The room gets quiet, and it feels judgmental because there's nothing to hide your mistakes behind, especially with solo classical piano. But most of the time the audience isn't hoping anything falls apart. They want things to be good or for the room to change a little.
That same misunderstanding shows up everywhere. On a date, it's easy to read a pause as failure, when the other person may just be nervous too. Meeting someone new, a slow start can feel like proof that you're boring, when really both people are trying to find the first real thread. In an interview, the person across from you isn't dreaming of another mediocre candidate. They want the open role to stop being open.
The other side has something at stake too. Usually not as much as you do, or at least not in the same way, but enough to affect their perspective. The date wants chemistry. The audience wants to want an encore. The reader wants the essay to be worth finishing, not saved as a future bookmark to forget about. The person you just met wants the conversation to become easy.

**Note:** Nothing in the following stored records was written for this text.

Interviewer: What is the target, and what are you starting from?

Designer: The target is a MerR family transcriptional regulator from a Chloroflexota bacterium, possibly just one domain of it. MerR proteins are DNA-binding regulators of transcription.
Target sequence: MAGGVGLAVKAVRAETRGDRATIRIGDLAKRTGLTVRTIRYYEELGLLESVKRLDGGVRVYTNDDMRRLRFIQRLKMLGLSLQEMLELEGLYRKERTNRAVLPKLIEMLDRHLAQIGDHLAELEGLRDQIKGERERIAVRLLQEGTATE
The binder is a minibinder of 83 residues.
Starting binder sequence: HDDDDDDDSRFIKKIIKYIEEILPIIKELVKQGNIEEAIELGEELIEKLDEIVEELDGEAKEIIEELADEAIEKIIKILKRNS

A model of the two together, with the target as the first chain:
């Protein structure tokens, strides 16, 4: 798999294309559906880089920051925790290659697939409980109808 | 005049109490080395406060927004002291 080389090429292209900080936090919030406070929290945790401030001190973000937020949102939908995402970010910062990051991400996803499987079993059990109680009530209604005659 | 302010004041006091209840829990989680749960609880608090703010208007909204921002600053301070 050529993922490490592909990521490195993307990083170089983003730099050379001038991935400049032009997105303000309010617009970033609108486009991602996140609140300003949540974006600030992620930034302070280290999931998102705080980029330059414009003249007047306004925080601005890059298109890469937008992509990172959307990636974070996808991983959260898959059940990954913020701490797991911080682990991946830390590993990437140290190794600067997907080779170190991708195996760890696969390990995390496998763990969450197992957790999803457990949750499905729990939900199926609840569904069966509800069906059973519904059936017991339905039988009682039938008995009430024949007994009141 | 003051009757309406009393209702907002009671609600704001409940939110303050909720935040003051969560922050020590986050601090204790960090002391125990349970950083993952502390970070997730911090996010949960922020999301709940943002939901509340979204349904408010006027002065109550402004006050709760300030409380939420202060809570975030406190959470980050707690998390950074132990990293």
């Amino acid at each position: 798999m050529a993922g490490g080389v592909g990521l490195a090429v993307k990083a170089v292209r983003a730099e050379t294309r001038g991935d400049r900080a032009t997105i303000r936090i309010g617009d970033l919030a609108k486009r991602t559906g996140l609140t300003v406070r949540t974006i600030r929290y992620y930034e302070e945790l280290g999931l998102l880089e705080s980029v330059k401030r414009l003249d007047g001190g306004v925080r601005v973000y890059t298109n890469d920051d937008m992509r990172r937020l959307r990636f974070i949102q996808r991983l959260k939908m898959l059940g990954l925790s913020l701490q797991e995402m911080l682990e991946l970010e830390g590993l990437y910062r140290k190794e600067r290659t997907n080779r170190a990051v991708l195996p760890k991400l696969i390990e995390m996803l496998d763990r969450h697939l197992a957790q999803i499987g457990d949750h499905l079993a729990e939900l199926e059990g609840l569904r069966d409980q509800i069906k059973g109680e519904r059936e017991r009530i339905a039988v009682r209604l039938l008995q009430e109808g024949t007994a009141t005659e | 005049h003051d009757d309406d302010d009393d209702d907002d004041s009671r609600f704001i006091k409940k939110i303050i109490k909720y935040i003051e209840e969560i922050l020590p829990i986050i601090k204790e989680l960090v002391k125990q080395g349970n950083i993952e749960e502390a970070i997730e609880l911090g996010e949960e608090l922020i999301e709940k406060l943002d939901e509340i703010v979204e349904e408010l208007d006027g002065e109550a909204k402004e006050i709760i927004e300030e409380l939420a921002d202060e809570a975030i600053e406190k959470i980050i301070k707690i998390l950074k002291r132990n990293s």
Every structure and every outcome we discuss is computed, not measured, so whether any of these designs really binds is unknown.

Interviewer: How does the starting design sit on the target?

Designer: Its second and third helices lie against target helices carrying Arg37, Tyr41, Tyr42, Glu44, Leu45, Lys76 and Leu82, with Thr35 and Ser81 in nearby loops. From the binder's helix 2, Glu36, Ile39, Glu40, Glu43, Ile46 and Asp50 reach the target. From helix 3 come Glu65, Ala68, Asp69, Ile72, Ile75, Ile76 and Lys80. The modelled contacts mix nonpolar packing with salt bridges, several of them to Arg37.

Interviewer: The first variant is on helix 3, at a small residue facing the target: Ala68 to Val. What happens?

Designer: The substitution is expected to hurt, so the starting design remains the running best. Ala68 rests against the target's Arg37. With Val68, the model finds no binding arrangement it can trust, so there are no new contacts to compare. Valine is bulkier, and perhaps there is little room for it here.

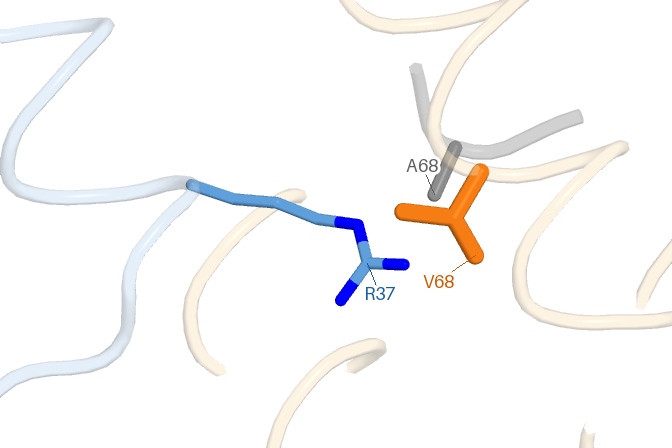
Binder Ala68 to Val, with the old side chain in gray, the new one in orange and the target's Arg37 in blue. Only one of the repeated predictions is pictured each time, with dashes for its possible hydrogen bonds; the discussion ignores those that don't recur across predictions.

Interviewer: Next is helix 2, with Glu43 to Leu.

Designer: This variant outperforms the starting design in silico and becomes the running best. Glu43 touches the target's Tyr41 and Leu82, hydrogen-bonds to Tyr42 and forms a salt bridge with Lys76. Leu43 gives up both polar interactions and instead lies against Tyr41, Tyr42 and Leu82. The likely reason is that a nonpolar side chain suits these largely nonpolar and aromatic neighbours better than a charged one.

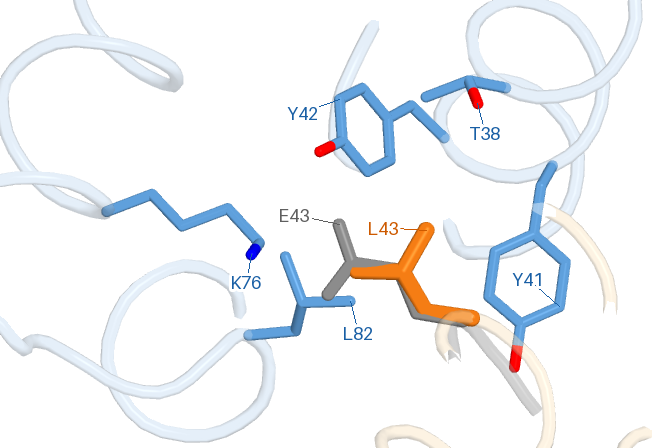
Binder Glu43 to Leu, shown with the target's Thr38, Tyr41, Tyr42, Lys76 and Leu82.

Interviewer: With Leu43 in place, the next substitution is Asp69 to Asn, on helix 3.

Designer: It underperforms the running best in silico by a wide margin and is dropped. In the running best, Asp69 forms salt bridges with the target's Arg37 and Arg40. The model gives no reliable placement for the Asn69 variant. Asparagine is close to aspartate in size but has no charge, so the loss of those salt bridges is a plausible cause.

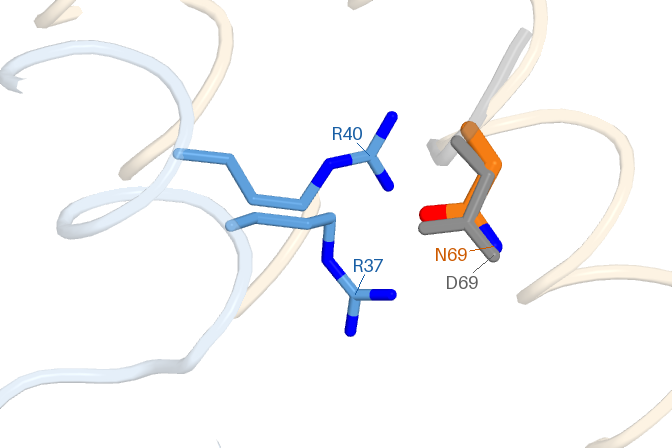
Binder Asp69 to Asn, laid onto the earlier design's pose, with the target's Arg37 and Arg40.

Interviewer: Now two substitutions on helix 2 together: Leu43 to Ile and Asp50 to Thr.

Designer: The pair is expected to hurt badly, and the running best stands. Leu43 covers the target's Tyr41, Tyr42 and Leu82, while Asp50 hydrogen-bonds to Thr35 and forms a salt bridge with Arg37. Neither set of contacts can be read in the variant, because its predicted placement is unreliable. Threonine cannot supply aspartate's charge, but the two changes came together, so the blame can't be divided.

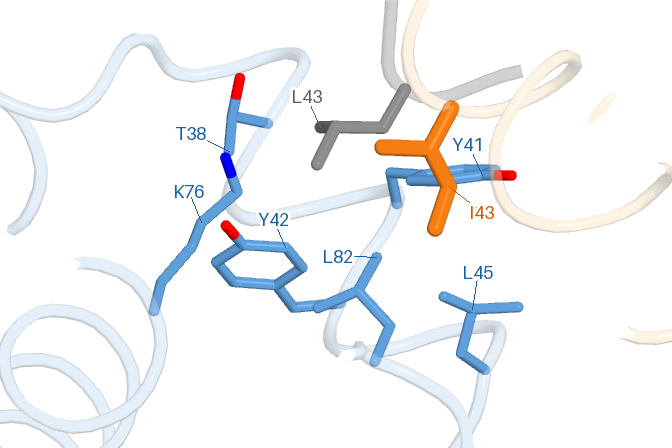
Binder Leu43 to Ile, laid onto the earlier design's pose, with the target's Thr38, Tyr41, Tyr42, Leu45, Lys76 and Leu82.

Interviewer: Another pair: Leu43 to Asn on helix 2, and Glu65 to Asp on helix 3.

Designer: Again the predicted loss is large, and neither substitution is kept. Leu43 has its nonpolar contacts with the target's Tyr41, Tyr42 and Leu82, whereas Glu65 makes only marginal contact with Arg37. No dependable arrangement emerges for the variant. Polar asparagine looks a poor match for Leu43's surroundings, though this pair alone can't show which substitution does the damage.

Nobody announces this. A crowd doesn't look up at the stage and say, "We're ready to be moved." A person across the table doesn't say, "I'm hoping this goes well." They just sit there, unreadable and easy to misunderstand, while you project your own insecurities onto the blank space.
I had been thinking about this for a while, and I've seen the same idea in different contexts, like Marc Andreessen's tweet that every founder conversation starts with the investor hoping desperately that the founder knocks their socks off.
Even with hopeful expectations from the other side, it doesn't make the room easy to win over. People still hear the wrong notes. A first date conversation can get stale. An investor can still pass, but sometimes they don't. If you think the room is against you, you start trying not to get hit. You sand off the strange parts and answer like a defendant. You play the song like the only goal is to avoid embarrassment and finish without mistakes. You become so busy managing the impression that there's nothing left behind it.
People say others are looking for reasons to say no. Sometimes they are. No protects time, money, attention, and energy. But what people are really looking for is clarity of thought to unabashedly say yes.